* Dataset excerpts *
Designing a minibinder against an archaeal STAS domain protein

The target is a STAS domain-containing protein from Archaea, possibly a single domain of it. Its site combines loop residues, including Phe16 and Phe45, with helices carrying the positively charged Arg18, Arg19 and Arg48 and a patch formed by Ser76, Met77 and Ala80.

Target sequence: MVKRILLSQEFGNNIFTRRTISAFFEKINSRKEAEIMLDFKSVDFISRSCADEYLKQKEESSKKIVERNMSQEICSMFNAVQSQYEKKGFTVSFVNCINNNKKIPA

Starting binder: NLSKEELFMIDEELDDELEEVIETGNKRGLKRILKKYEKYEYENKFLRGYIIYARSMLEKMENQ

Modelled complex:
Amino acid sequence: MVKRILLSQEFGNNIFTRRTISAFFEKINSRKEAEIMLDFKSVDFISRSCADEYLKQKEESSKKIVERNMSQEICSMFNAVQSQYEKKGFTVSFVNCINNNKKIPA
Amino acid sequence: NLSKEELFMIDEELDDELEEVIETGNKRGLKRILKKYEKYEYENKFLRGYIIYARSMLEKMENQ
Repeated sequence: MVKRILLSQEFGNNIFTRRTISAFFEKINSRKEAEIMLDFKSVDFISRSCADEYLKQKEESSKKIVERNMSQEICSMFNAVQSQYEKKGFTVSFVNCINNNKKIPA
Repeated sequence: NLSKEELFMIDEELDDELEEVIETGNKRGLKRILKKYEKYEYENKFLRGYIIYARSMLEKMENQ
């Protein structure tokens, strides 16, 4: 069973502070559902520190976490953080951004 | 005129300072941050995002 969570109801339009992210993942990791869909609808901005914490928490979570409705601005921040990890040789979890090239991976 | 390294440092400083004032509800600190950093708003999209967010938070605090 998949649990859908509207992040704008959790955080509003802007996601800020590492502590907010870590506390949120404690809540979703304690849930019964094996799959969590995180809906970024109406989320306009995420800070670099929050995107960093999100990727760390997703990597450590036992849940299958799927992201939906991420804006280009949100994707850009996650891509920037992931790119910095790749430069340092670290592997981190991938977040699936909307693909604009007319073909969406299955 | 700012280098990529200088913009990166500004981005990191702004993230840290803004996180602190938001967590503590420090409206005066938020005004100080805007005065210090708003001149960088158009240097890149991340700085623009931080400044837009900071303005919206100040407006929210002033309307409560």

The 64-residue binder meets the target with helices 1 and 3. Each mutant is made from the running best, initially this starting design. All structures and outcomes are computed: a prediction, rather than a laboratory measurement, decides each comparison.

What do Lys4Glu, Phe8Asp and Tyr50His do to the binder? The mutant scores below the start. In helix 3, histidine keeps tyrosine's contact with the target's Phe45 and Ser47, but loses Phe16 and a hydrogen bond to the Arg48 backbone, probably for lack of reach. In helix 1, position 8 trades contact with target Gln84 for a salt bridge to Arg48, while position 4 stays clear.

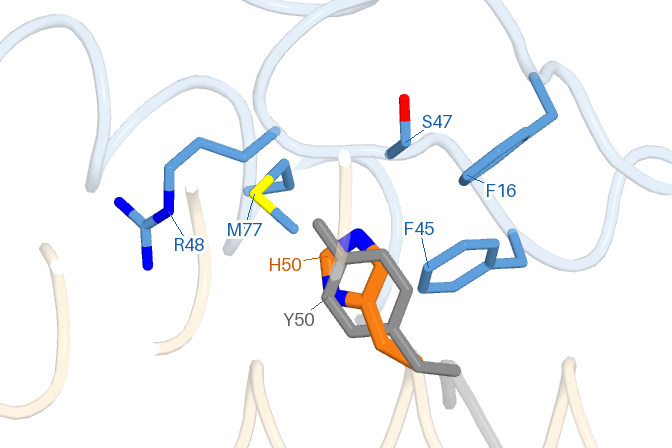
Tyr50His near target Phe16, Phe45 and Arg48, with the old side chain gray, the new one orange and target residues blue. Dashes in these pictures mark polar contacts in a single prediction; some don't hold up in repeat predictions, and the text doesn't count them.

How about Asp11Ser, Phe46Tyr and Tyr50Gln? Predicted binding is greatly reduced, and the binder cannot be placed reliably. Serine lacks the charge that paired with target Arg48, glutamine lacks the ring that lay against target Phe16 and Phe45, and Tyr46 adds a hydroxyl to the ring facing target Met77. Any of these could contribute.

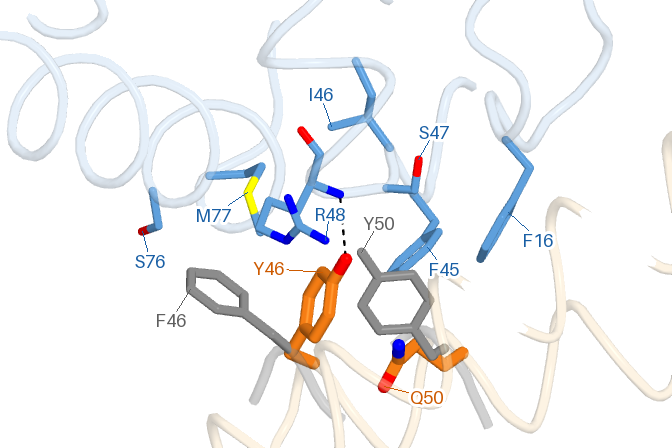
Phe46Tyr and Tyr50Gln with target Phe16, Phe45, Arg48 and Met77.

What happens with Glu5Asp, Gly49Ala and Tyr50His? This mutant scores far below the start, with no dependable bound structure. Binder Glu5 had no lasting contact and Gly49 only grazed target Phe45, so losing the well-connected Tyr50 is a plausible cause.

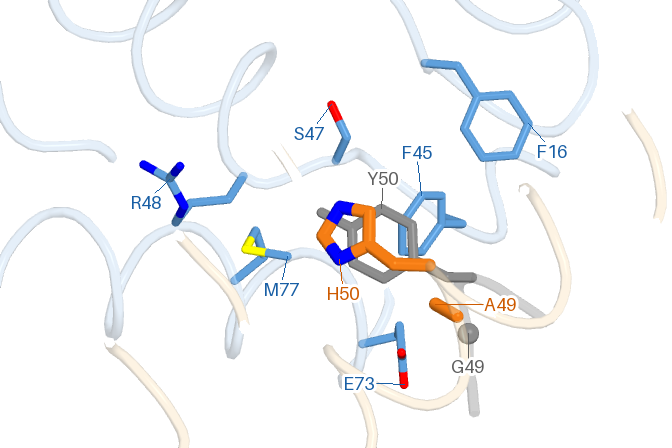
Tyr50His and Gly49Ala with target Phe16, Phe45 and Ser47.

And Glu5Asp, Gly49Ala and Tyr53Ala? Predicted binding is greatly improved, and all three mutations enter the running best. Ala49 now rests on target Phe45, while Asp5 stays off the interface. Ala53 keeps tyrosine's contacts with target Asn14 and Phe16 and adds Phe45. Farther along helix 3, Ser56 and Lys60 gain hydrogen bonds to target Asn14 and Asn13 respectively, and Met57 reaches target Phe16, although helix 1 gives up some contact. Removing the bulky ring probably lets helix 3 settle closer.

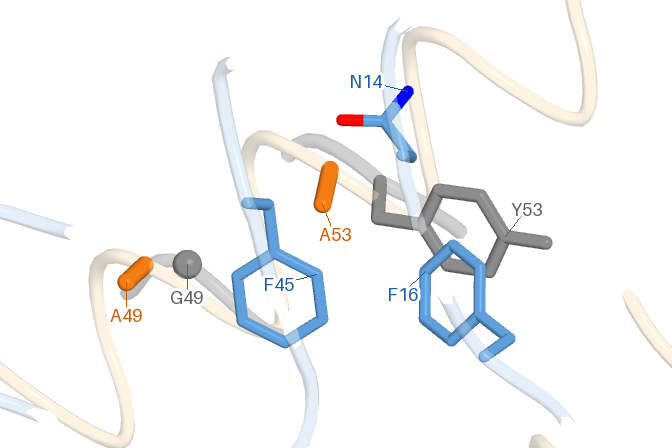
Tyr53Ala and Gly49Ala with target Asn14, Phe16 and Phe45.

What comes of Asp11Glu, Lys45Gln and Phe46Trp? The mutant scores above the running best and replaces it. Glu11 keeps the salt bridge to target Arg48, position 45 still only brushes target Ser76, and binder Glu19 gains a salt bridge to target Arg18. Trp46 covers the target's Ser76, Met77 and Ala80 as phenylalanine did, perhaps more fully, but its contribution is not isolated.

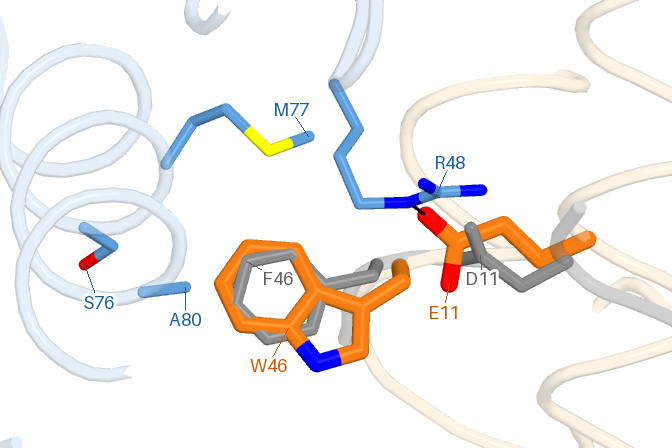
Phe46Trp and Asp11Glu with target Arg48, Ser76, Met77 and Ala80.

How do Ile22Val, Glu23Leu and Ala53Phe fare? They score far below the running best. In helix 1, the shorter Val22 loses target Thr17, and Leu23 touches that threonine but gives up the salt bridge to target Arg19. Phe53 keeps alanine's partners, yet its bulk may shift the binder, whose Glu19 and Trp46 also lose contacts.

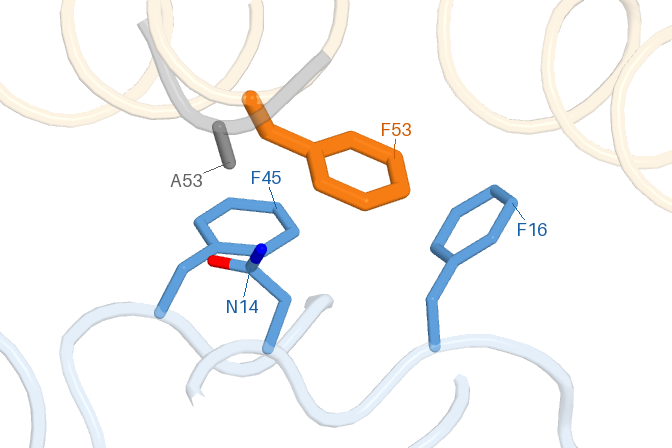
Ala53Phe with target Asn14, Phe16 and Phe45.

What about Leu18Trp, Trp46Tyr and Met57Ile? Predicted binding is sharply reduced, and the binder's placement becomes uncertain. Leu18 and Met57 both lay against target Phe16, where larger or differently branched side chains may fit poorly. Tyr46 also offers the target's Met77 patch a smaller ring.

* What to do *
In your copy, every entry above must match word for word, and no picture may appear.

* Reply to the task *
Designing a minibinder against an archaeal STAS domain protein

The target is a STAS domain-containing protein from Archaea, possibly a single domain of it. Its site combines loop residues, including Phe16 and Phe45, with helices carrying the positively charged Arg18, Arg19 and Arg48 and a patch formed by Ser76, Met77 and Ala80.

Target sequence: MVKRILLSQEFGNNIFTRRTISAFFEKINSRKEAEIMLDFKSVDFISRSCADEYLKQKEESSKKIVERNMSQEICSMFNAVQSQYEKKGFTVSFVNCINNNKKIPA

Starting binder: NLSKEELFMIDEELDDELEEVIETGNKRGLKRILKKYEKYEYENKFLRGYIIYARSMLEKMENQ

Modelled complex:
Amino acid sequence: MVKRILLSQEFGNNIFTRRTISAFFEKINSRKEAEIMLDFKSVDFISRSCADEYLKQKEESSKKIVERNMSQEICSMFNAVQSQYEKKGFTVSFVNCINNNKKIPA
Amino acid sequence: NLSKEELFMIDEELDDELEEVIETGNKRGLKRILKKYEKYEYENKFLRGYIIYARSMLEKMENQ
Repeated sequence: MVKRILLSQEFGNNIFTRRTISAFFEKINSRKEAEIMLDFKSVDFISRSCADEYLKQKEESSKKIVERNMSQEICSMFNAVQSQYEKKGFTVSFVNCINNNKKIPA
Repeated sequence: NLSKEELFMIDEELDDELEEVIETGNKRGLKRILKKYEKYEYENKFLRGYIIYARSMLEKMENQ
């Protein structure tokens, strides 16, 4: 069973502070559902520190976490953080951004 | 005129300072941050995002 969570109801339009992210993942990791869909609808901005914490928490979570409705601005921040990890040789979890090239991976 | 390294440092400083004032509800600190950093708003999209967010938070605090 998949649990859908509207992040704008959790955080509003802007996601800020590492502590907010870590506390949120404690809540979703304690849930019964094996799959969590995180809906970024109406989320306009995420800070670099929050995107960093999100990727760390997703990597450590036992849940299958799927992201939906991420804006280009949100994707850009996650891509920037992931790119910095790749430069340092670290592997981190991938977040699936909307693909604009007319073909969406299955 | 700012280098990529200088913009990166500004981005990191702004993230840290803004996180602190938001967590503590420090409206005066938020005004100080805007005065210090708003001149960088158009240097890149991340700085623009931080400044837009900071303005919206100040407006929210002033309307409560």

The 64-residue binder meets the target with helices 1 and 3. Each mutant is made from the running best, initially this starting design. All structures and outcomes are computed: a prediction, rather than a laboratory measurement, decides each comparison.

What do Lys4Glu, Phe8Asp and Tyr50His do to the binder? The mutant scores below the start. In helix 3, histidine keeps tyrosine's contact with the target's Phe45 and Ser47, but loses Phe16 and a hydrogen bond to the Arg48 backbone, probably for lack of reach. In helix 1, position 8 trades contact with target Gln84 for a salt bridge to Arg48, while position 4 stays clear.

Tyr50His near target Phe16, Phe45 and Arg48, with the old side chain gray, the new one orange and target residues blue. Dashes in these pictures mark polar contacts in a single prediction; some don't hold up in repeat predictions, and the text doesn't count them.

How about Asp11Ser, Phe46Tyr and Tyr50Gln? Predicted binding is greatly reduced, and the binder cannot be placed reliably. Serine lacks the charge that paired with target Arg48, glutamine lacks the ring that lay against target Phe16 and Phe45, and Tyr46 adds a hydroxyl to the ring facing target Met77. Any of these could contribute.

Phe46Tyr and Tyr50Gln with target Phe16, Phe45, Arg48 and Met77.

What happens with Glu5Asp, Gly49Ala and Tyr50His? This mutant scores far below the start, with no dependable bound structure. Binder Glu5 had no lasting contact and Gly49 only grazed target Phe45, so losing the well-connected Tyr50 is a plausible cause.

Tyr50His and Gly49Ala with target Phe16, Phe45 and Ser47.

And Glu5Asp, Gly49Ala and Tyr53Ala? Predicted binding is greatly improved, and all three mutations enter the running best. Ala49 now rests on target Phe45, while Asp5 stays off the interface. Ala53 keeps tyrosine's contacts with target Asn14 and Phe16 and adds Phe45. Farther along helix 3, Ser56 and Lys60 gain hydrogen bonds to target Asn14 and Asn13 respectively, and Met57 reaches target Phe16, although helix 1 gives up some contact. Removing the bulky ring probably lets helix 3 settle closer.

Tyr53Ala and Gly49Ala with target Asn14, Phe16 and Phe45.

What comes of Asp11Glu, Lys45Gln and Phe46Trp? The mutant scores above the running best and replaces it. Glu11 keeps the salt bridge to target Arg48, position 45 still only brushes target Ser76, and binder Glu19 gains a salt bridge to target Arg18. Trp46 covers the target's Ser76, Met77 and Ala80 as phenylalanine did, perhaps more fully, but its contribution is not isolated.

Phe46Trp and Asp11Glu with target Arg48, Ser76, Met77 and Ala80.

How do Ile22Val, Glu23Leu and Ala53Phe fare? They score far below the running best. In helix 1, the shorter Val22 loses target Thr17, and Leu23 touches that threonine but gives up the salt bridge to target Arg19. Phe53 keeps alanine's partners, yet its bulk may shift the binder, whose Glu19 and Trp46 also lose contacts.

Ala53Phe with target Asn14, Phe16 and Phe45.

What about Leu18Trp, Trp46Tyr and Met57Ile? Predicted binding is sharply reduced, and the binder's placement becomes uncertain. Leu18 and Met57 both lay against target Phe16, where larger or differently branched side chains may fit poorly. Tyr46 also offers the target's Met77 patch a smaller ring.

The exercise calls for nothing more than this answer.